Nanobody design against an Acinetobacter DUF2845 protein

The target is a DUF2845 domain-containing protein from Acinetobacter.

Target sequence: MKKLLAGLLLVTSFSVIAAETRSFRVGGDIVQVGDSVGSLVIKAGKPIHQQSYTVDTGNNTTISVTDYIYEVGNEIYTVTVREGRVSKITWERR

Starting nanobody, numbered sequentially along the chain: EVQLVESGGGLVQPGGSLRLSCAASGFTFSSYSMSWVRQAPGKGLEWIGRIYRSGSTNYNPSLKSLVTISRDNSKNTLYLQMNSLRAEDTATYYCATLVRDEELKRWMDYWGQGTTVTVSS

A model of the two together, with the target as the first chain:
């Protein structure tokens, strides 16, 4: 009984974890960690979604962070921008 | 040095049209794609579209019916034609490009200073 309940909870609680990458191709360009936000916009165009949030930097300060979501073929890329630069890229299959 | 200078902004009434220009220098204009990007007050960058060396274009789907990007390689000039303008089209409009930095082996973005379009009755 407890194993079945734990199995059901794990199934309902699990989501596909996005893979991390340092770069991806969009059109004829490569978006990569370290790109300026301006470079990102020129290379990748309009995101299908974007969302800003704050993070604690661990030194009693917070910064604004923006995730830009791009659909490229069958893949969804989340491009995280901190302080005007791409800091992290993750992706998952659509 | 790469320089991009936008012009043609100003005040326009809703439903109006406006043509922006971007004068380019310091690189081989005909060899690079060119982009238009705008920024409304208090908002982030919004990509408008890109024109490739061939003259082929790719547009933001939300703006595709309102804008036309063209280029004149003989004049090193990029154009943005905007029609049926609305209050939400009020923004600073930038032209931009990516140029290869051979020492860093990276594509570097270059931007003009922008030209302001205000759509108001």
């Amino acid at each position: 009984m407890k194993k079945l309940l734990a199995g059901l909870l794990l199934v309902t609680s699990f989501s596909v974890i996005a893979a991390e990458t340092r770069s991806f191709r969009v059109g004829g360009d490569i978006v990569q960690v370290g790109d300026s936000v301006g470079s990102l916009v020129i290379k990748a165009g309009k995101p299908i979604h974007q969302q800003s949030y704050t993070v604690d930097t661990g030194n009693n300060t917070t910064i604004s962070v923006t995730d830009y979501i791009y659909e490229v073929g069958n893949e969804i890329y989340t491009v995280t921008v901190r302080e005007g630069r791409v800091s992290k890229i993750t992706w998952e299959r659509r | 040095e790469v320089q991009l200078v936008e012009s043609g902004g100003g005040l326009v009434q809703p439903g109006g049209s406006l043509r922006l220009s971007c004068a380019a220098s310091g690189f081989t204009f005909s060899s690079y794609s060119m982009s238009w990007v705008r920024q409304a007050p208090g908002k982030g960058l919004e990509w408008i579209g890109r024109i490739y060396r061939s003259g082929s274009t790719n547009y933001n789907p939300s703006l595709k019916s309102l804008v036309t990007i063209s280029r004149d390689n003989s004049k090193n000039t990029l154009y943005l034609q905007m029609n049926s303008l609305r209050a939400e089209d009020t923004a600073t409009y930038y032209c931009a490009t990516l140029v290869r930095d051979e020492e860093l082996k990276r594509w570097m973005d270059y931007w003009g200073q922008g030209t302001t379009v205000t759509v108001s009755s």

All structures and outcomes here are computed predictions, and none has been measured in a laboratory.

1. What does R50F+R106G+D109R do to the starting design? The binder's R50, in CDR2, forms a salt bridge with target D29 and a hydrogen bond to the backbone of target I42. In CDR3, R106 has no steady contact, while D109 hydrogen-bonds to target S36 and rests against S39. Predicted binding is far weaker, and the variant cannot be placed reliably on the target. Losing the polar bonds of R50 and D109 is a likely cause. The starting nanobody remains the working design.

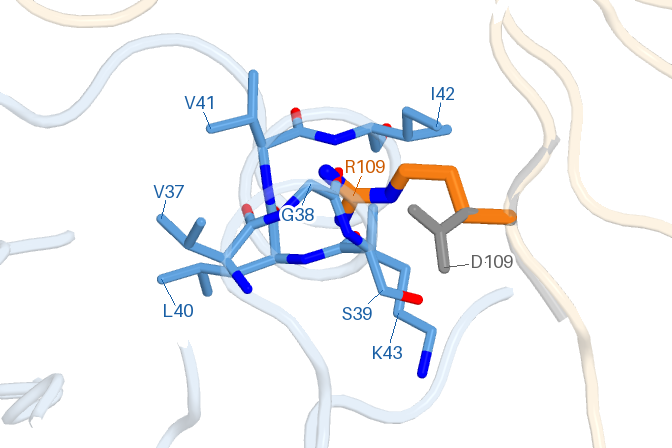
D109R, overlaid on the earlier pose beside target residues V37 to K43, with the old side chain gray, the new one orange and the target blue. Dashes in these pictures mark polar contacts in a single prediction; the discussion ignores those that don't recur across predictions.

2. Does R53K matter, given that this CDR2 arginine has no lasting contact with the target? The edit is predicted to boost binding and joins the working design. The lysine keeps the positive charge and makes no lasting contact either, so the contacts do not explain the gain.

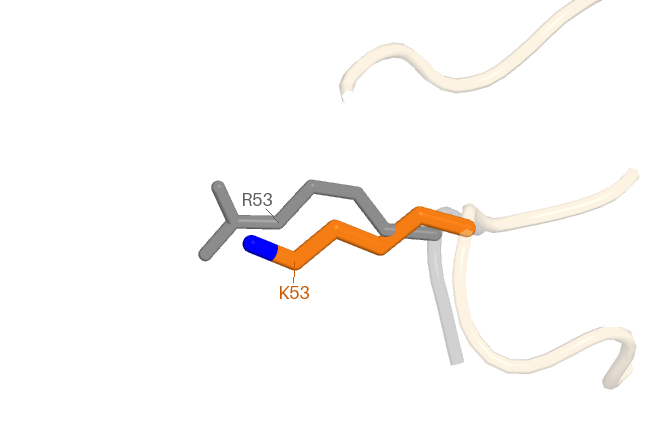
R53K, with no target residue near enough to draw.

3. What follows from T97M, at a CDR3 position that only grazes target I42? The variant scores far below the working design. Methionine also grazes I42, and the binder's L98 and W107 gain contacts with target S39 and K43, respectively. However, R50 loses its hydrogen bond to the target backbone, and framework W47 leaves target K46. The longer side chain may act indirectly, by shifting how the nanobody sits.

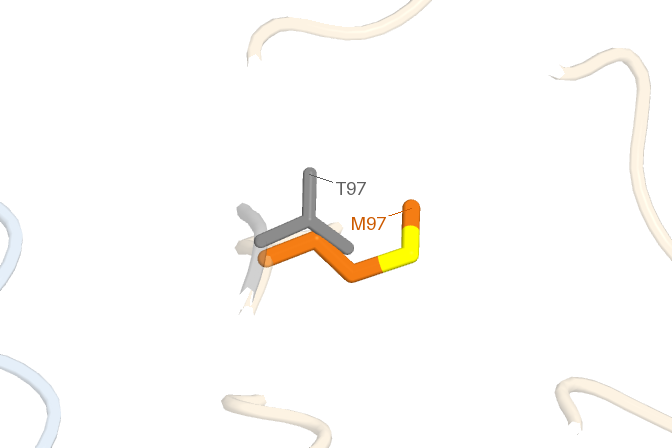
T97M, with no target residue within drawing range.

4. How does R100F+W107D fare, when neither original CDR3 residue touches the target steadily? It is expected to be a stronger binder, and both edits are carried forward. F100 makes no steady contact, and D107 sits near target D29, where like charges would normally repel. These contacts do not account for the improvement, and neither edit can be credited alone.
════
> Your assignment
If a line of the records above holds the string "Acinetobacter", count it; then state only how many such lines there are.

> Solution for this task
2